FUELLING PIONEERS
220 Triathlon|December 2021
Science in Sport is edging ever closer to their 30th birthday. As James Witts finds out, their longevity is thanks to evidence-based foundations…
JAMES WITTS
FUELLING PIONEERS

I’m not sure if it was the lungs that went first or the heart. Or was it the legs? Either way, as the high-tech static bike cranked up wattage for this low-brow triathlete, oxygen remained at a premium. I blamed the uncomfortable plastic mask clamped against my sweaty visage; in reality, this fitness test had pushed me to my limits.

“This is the sort of test we undertake with participants during our trials and research into new products,” professor of exercise metabolism and director of performance solutions at Science in Sport (SiS), James Morton, had told me before the test. “It’s tough.” It is. Still, I’ll plunge the depths of physicality and humility, all in the name of discovering more about one of British sport’s most successful brands…

STARTED FROM THE KITCHEN

I’m in Liverpool at the acclaimed John Moores University to sample a taste of the credibility behind SiS’s research-and-development protocol. In the world of sports nutrition, it’s needed, with many manufacturers reportedly expending their near entire budget on marketing, reserving the miniscule leftovers for testing.

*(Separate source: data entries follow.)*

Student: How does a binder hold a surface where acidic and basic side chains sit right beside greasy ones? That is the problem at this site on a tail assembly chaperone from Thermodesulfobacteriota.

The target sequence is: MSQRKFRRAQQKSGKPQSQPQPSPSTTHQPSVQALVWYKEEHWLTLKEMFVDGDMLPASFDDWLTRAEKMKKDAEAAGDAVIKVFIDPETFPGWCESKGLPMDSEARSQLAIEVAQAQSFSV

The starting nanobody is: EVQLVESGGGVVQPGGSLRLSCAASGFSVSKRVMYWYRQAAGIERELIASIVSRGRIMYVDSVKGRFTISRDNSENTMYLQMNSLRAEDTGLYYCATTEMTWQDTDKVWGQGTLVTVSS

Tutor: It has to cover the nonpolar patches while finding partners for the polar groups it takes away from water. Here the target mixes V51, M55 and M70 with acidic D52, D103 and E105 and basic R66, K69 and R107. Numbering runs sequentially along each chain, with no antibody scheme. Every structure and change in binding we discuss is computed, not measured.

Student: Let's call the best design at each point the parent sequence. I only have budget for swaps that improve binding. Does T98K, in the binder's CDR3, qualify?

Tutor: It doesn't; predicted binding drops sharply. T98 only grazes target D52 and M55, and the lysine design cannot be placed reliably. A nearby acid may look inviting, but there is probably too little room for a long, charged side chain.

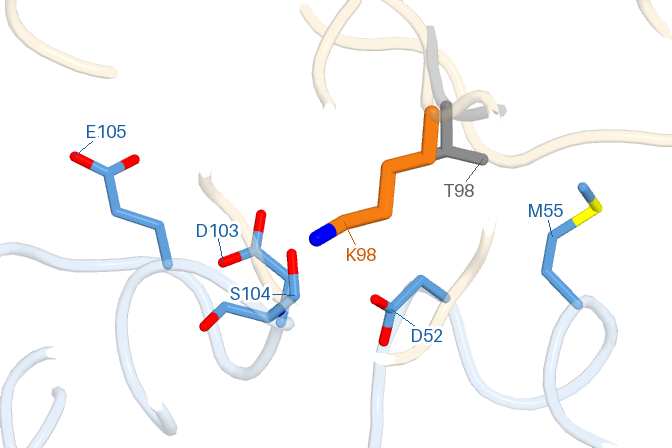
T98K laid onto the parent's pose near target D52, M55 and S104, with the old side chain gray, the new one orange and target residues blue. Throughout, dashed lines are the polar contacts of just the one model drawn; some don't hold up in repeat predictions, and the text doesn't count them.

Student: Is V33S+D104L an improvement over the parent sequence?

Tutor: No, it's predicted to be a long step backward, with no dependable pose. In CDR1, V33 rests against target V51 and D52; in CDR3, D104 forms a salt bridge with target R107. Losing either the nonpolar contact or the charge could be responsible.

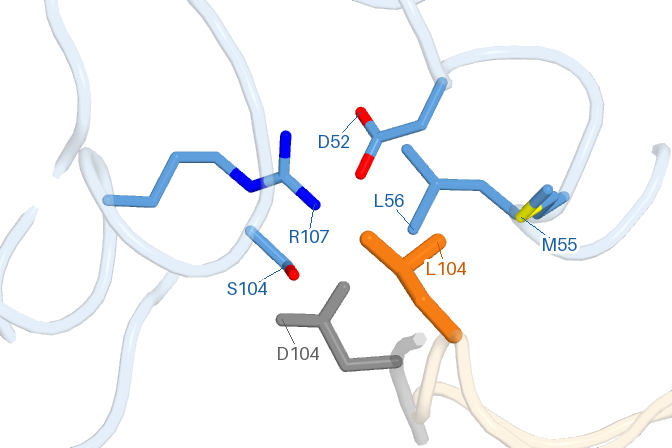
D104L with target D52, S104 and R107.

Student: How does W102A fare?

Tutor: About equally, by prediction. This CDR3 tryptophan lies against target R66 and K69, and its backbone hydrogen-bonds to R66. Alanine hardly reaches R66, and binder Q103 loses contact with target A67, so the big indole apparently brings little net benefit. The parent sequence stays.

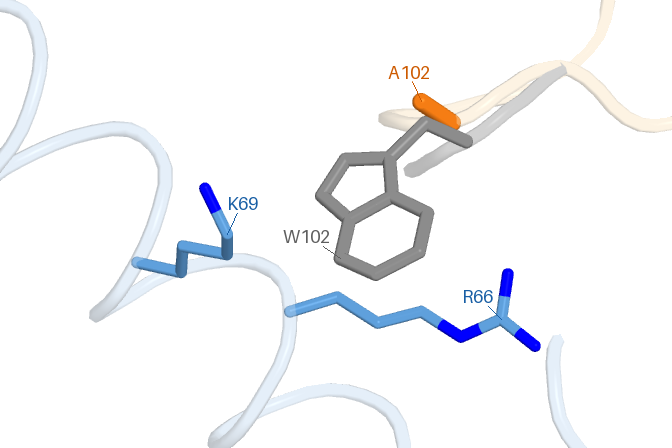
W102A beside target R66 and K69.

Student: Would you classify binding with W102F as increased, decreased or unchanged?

SiS must be doing something right. In an industry where brands flow and retreat like the tide, they’re nearly 30 years old. It’s gone down in nutritional folklore how sport-science graduate and Lancastrian Tim Lawson would spend the early 90s divvying up an economy-sized tub of maltodextrin upon his family’s kitchen table to sell to his cycling mates. The mixture went down well. Lawson was encouraged.